We used in situ attenuated total reflectance Fourier transform infrared (ATR-FTIR) spectroscopy to study the impact of Cd(II) on the coordination of orthophosphate to the surface of hematite in the pH range 4.5–9.0, and at aqueous reactant concentrations below saturation with respect to Cd(II)–phosphate precipitates. In the absence of Cd(II), the orthophosphate surface speciation was pH dependent and dominated by two surface species assigned as monodentate monoprotonated complexes dominating at alkaline pH and additional formation of bidentate monoprotonated complexes at pH <8.0. Addition of aqueous Cd(II) raised the amount of orthophosphate adsorbed across the pH range, with promotive effects increasing with increasing pH. We observe the formation of two structurally distinct ternary Cd(II)–orthophosphate surface complexes which change proportion with pH. The IR spectra suggest stronger distortion of the orthophosphate tetrahedra involved in the ternary complexes formed at low pH relative to those formed at high pH, indicating differences in protonation state, surface coordination, and/or coordination to surface Cd(II) between the two ternary complexes.

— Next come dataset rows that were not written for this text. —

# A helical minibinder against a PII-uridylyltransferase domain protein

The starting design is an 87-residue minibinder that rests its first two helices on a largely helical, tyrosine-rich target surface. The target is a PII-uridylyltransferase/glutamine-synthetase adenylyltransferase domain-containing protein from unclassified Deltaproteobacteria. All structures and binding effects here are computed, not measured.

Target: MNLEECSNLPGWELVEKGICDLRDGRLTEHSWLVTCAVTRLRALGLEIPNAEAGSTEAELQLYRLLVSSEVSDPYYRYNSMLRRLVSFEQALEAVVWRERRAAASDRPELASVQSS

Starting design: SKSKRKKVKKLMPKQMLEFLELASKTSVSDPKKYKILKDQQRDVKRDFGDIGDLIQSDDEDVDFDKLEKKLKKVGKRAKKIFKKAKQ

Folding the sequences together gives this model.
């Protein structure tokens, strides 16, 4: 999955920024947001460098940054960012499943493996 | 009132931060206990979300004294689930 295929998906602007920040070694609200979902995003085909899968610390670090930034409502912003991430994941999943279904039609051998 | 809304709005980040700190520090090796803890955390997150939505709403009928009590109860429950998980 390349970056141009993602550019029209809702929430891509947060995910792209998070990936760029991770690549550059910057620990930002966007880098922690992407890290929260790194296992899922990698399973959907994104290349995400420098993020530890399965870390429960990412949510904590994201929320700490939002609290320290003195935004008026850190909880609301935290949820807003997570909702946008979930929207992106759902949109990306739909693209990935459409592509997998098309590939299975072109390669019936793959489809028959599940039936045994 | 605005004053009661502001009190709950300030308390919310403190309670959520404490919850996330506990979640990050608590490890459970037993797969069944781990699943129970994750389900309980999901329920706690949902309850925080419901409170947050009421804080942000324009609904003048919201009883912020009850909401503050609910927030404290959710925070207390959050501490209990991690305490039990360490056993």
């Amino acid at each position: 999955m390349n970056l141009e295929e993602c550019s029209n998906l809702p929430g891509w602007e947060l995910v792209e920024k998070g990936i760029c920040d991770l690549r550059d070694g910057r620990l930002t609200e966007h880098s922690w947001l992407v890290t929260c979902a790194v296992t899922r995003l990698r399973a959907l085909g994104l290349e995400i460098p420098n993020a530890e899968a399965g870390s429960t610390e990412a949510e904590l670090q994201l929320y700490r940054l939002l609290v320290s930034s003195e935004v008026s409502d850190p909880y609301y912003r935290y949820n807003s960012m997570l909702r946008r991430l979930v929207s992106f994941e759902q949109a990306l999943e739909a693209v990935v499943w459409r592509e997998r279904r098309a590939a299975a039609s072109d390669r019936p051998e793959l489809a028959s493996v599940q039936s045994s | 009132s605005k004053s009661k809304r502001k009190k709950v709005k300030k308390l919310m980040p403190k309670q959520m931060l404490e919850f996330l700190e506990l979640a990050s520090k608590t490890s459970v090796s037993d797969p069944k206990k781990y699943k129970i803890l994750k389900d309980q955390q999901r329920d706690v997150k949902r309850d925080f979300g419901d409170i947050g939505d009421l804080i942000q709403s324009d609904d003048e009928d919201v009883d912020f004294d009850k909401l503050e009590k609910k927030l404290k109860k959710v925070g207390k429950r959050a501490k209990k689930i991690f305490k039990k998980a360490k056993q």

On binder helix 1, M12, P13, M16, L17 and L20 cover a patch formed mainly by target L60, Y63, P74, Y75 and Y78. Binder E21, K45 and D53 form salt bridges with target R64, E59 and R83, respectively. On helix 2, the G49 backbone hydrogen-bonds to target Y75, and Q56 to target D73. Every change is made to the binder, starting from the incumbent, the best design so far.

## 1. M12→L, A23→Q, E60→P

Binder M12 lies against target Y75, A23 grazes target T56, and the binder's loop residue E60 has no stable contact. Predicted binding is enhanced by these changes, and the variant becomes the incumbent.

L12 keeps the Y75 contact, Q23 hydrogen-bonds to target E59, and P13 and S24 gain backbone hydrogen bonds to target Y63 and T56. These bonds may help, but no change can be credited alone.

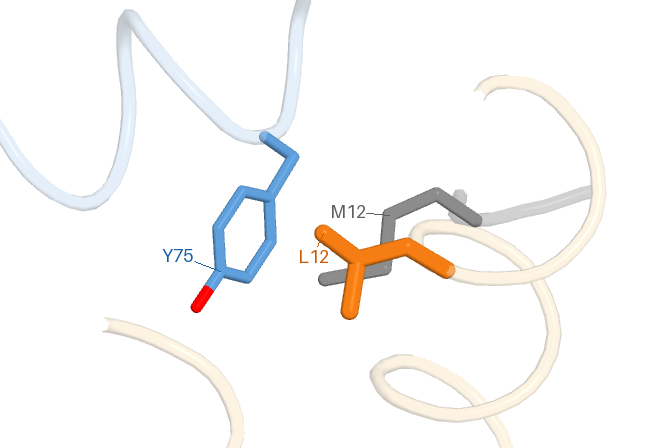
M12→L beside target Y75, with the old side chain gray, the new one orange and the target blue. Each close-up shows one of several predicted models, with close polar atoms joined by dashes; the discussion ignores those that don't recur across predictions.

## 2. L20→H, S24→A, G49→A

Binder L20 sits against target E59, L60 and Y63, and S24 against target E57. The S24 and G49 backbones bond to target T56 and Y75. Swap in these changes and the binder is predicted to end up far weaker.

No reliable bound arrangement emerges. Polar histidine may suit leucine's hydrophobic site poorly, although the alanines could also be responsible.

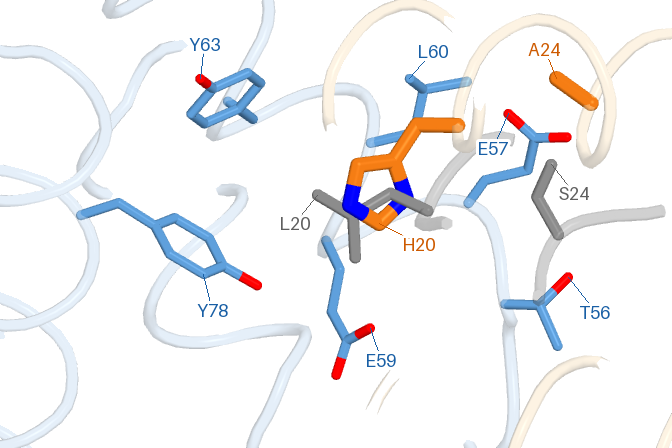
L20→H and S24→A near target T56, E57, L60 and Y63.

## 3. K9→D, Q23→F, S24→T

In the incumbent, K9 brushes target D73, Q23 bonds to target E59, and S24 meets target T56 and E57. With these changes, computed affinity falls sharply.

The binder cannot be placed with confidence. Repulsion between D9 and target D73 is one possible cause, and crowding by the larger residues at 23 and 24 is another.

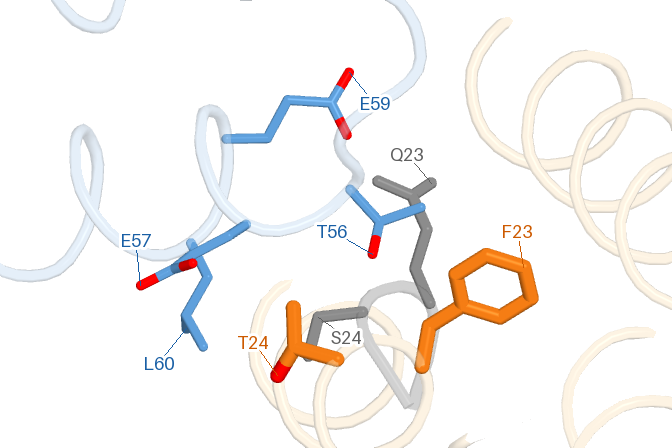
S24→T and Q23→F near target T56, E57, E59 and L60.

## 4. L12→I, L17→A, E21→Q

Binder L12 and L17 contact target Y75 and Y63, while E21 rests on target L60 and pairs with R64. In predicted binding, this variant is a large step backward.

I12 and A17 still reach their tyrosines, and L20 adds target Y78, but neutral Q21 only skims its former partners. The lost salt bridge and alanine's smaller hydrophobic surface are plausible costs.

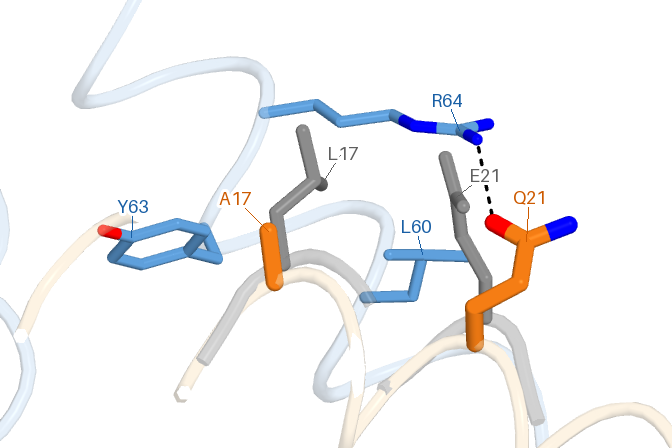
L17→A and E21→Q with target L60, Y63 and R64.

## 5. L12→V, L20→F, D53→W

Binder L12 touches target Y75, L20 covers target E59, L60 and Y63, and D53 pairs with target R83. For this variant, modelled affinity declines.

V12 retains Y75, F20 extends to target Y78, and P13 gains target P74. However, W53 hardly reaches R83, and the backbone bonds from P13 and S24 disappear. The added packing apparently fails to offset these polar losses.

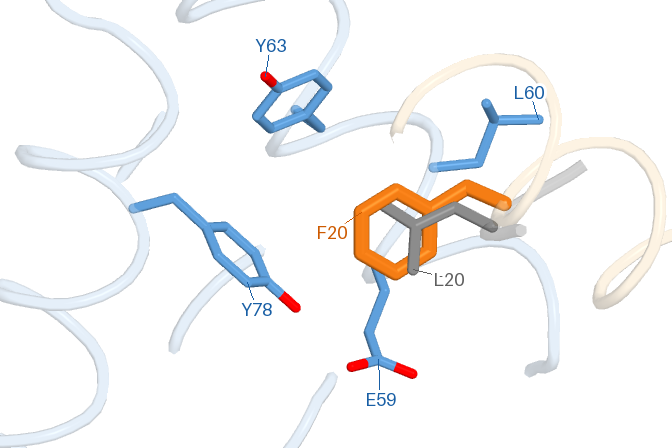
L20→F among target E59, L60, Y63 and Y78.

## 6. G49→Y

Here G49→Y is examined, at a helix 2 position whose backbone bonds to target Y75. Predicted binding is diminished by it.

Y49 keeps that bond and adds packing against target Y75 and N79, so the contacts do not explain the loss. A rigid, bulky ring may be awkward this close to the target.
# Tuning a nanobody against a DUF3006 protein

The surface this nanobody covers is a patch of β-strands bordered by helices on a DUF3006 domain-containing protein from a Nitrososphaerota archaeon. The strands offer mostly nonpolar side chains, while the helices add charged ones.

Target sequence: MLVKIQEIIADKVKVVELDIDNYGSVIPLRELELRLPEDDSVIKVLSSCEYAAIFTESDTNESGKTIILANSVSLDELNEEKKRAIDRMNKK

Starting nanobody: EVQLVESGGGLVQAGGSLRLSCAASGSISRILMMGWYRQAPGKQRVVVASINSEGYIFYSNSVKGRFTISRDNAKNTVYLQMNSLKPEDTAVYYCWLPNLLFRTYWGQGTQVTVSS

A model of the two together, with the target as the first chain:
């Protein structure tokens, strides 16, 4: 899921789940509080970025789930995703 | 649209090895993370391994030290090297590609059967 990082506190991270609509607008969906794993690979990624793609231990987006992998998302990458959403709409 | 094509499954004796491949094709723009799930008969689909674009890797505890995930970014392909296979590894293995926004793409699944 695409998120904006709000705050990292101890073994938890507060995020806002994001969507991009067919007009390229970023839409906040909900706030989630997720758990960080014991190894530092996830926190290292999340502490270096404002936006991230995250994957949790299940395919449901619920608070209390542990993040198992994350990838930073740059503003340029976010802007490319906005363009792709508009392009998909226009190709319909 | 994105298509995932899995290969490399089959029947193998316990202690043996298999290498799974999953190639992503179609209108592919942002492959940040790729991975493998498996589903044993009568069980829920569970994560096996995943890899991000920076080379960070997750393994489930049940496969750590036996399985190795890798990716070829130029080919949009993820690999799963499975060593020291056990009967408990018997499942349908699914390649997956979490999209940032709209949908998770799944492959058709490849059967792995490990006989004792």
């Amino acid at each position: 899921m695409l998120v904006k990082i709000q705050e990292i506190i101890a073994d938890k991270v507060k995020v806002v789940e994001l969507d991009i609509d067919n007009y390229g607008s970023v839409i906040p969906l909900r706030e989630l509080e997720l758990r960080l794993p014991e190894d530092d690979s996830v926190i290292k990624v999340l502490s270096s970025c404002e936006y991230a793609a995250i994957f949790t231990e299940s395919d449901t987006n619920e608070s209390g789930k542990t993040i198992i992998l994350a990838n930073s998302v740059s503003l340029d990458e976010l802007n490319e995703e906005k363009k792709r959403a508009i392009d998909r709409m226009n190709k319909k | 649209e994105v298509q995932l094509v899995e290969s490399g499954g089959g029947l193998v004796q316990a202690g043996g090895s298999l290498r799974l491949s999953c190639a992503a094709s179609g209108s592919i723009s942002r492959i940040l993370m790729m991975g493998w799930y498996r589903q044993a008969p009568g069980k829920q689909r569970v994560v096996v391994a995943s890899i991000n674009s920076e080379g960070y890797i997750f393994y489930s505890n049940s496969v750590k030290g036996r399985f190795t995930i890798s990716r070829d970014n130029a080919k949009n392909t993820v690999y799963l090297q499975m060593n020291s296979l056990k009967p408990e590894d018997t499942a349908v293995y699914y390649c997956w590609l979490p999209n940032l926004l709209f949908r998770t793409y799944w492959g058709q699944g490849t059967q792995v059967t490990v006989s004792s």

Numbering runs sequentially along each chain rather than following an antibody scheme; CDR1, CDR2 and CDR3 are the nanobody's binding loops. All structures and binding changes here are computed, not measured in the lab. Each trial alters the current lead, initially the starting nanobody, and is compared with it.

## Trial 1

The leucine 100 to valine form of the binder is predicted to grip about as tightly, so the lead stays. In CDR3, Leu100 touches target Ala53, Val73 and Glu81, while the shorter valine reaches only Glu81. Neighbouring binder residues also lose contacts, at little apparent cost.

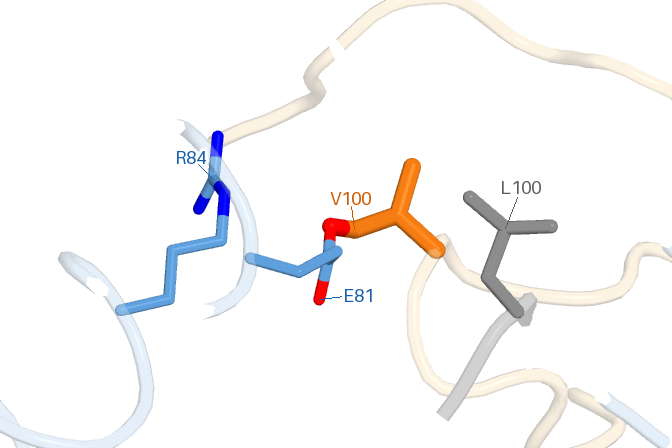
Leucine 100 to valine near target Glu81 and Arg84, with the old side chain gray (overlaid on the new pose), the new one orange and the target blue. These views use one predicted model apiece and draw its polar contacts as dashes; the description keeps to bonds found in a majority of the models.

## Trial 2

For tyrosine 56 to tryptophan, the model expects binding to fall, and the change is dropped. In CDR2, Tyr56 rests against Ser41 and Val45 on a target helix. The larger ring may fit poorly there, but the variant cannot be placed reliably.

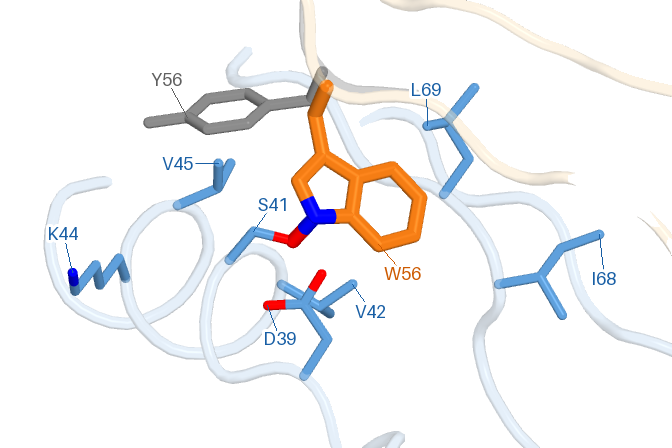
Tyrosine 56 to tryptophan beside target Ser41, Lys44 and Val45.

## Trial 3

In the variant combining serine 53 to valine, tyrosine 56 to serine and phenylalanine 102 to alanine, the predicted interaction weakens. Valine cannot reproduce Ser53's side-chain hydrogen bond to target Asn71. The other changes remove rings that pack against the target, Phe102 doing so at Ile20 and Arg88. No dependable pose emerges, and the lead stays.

Over most of the pH range covered, the two ternary complexes are present simultaneously at the hematite surface, and co-exist with the two binary orthophosphate surface species, with the relative proportions of the various complexes varying with pH. The presence of Cd(II) thus not only raises the extent of orthophosphate adsorption but also the level of complexity of the orthophosphate surface speciation. These results imply that the simultaneous presence of divalent metals and orthophosphate significantly influences the solubility and speciation of these compounds in environmental settings even under conditions where precipitation of metal–phosphates does not occur.